San Francisco Training School and Deaconess Home, 1891
But for all the vital influence and help of these self-sacrificing men, I don’t think I am misspeaking when I say that the homeschooling movement was initially galvanized and faithfully staffed primarily by women. And I know of many mothers, who even without their husband’s support (for different kinds of reasons) have continued to homeschool their children at great personal sacrifice.

I tremble that, just as godly men’s desire to take charge of and override perceived deficiencies in the women’s missionary movement may have destroyed it, so too, an over-eager desire on the part of homeschooling fathers to control the homeschooling movement may destroy the homeschooling movement as well.

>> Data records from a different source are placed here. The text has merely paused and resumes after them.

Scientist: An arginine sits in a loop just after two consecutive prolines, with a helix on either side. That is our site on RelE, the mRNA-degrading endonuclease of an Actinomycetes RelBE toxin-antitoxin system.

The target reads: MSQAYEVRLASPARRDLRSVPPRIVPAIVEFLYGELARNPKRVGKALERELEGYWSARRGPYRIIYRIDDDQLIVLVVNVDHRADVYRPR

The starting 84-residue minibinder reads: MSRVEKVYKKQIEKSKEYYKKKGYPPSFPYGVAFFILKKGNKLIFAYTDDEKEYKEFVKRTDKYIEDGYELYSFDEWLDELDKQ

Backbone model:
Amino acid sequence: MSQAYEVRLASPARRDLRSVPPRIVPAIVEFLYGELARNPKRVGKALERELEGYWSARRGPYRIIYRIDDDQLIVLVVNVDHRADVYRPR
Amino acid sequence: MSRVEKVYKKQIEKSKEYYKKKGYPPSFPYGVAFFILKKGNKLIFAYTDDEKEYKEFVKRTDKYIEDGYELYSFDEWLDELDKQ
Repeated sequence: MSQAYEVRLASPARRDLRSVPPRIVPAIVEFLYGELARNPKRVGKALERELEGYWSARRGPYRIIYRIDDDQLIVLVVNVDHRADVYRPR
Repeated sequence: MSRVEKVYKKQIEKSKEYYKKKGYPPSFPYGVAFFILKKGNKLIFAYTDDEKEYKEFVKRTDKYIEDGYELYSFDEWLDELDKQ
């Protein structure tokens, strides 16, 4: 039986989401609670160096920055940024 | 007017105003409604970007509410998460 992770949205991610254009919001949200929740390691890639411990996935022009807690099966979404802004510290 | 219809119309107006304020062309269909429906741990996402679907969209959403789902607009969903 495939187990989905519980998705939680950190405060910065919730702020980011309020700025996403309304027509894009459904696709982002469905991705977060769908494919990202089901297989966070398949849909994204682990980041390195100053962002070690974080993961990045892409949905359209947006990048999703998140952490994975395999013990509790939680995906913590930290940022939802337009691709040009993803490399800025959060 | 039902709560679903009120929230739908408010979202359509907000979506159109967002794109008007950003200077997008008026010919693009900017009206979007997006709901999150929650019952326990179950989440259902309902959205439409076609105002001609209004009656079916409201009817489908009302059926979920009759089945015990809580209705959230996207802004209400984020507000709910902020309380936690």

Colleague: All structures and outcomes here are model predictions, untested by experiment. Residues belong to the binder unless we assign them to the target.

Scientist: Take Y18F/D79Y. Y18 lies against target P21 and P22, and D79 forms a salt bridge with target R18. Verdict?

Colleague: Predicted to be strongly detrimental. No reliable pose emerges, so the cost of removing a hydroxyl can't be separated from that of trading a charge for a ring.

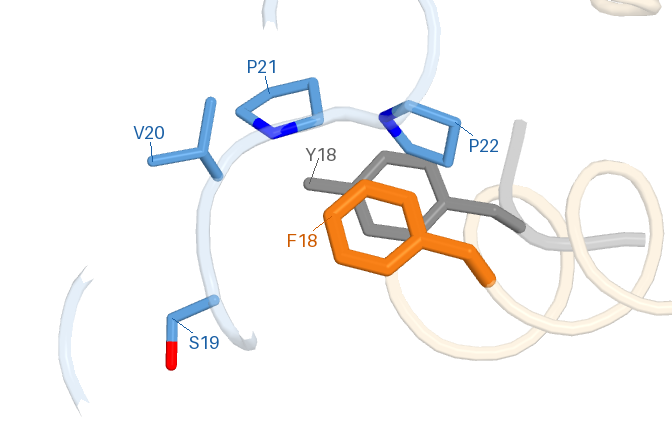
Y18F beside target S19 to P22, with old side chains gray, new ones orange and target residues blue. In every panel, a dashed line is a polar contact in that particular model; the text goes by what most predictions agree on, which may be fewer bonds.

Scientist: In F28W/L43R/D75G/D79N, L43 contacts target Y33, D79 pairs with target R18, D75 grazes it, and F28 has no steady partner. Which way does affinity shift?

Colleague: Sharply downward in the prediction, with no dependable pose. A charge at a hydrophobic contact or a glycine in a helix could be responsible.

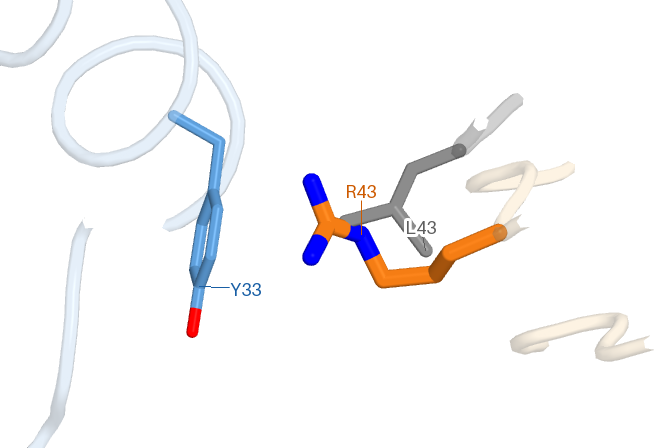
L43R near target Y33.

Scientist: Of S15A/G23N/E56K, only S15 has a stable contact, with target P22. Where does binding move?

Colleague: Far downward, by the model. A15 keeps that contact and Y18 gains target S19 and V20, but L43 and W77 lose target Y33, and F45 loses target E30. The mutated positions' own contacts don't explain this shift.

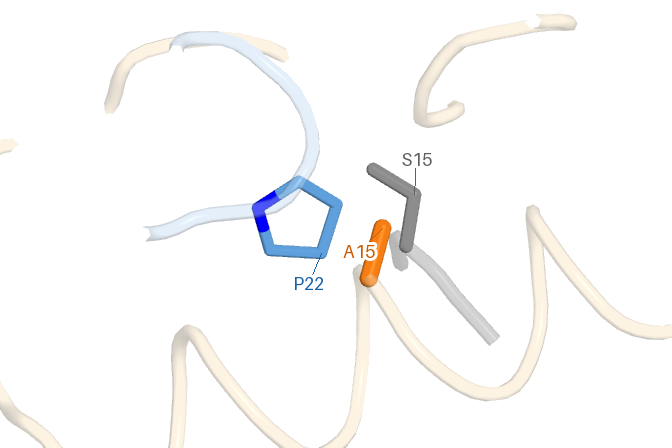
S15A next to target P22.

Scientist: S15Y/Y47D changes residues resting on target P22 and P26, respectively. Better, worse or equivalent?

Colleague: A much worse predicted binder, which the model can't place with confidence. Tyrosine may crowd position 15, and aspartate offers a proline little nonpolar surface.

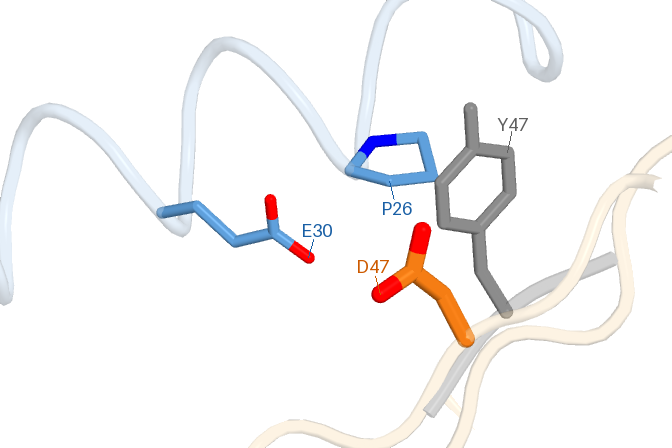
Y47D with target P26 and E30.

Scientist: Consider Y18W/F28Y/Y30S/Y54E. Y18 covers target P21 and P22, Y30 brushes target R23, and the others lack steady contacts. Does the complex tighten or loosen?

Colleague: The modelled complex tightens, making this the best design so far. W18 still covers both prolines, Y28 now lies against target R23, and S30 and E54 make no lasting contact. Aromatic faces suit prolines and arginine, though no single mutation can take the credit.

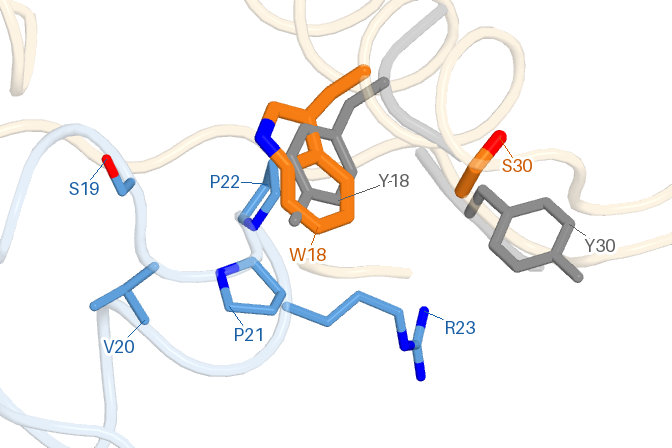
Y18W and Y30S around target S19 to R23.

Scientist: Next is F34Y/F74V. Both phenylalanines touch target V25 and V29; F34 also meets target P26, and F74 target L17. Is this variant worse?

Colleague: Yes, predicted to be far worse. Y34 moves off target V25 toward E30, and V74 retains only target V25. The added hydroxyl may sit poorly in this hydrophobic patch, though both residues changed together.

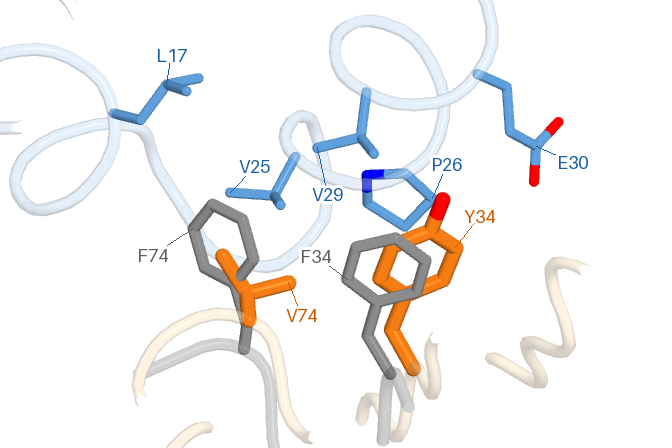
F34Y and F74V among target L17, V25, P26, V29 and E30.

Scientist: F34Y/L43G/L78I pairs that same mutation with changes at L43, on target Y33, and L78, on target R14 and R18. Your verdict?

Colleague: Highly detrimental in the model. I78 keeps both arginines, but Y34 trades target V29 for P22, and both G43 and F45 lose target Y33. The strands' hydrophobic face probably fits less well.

Yes, let us listen to the good counsel of these men. But let us also beware the potential extremes.

May God give us all wisdom and discernment as we seek to pursue His plans.

SOURCES:

  1. For a relatively brief but detailed overview of this phenomenon, see “But Gideon Refused: The Institutionalization of Methodist Mission” by Jane Donovan of West Virginia University (are.as.wvu.edu/MissionPaper.htm).
  2. For more on this, see for example, Johann N. Neem’s Creating a Nation of Joiners (Harvard University Press, 2008), pp. 90-97 and “Aspects of the Changing Status of New England Women, 1790-1840” found at http://sn.im/womenstatus.

Sarita Holzmann, co-founder with her husband of Sonlight Curriculum, is a speaker, writer, curriculum developer, missions advocate, beloved wife, former homeschool mom, and grandmother five times over.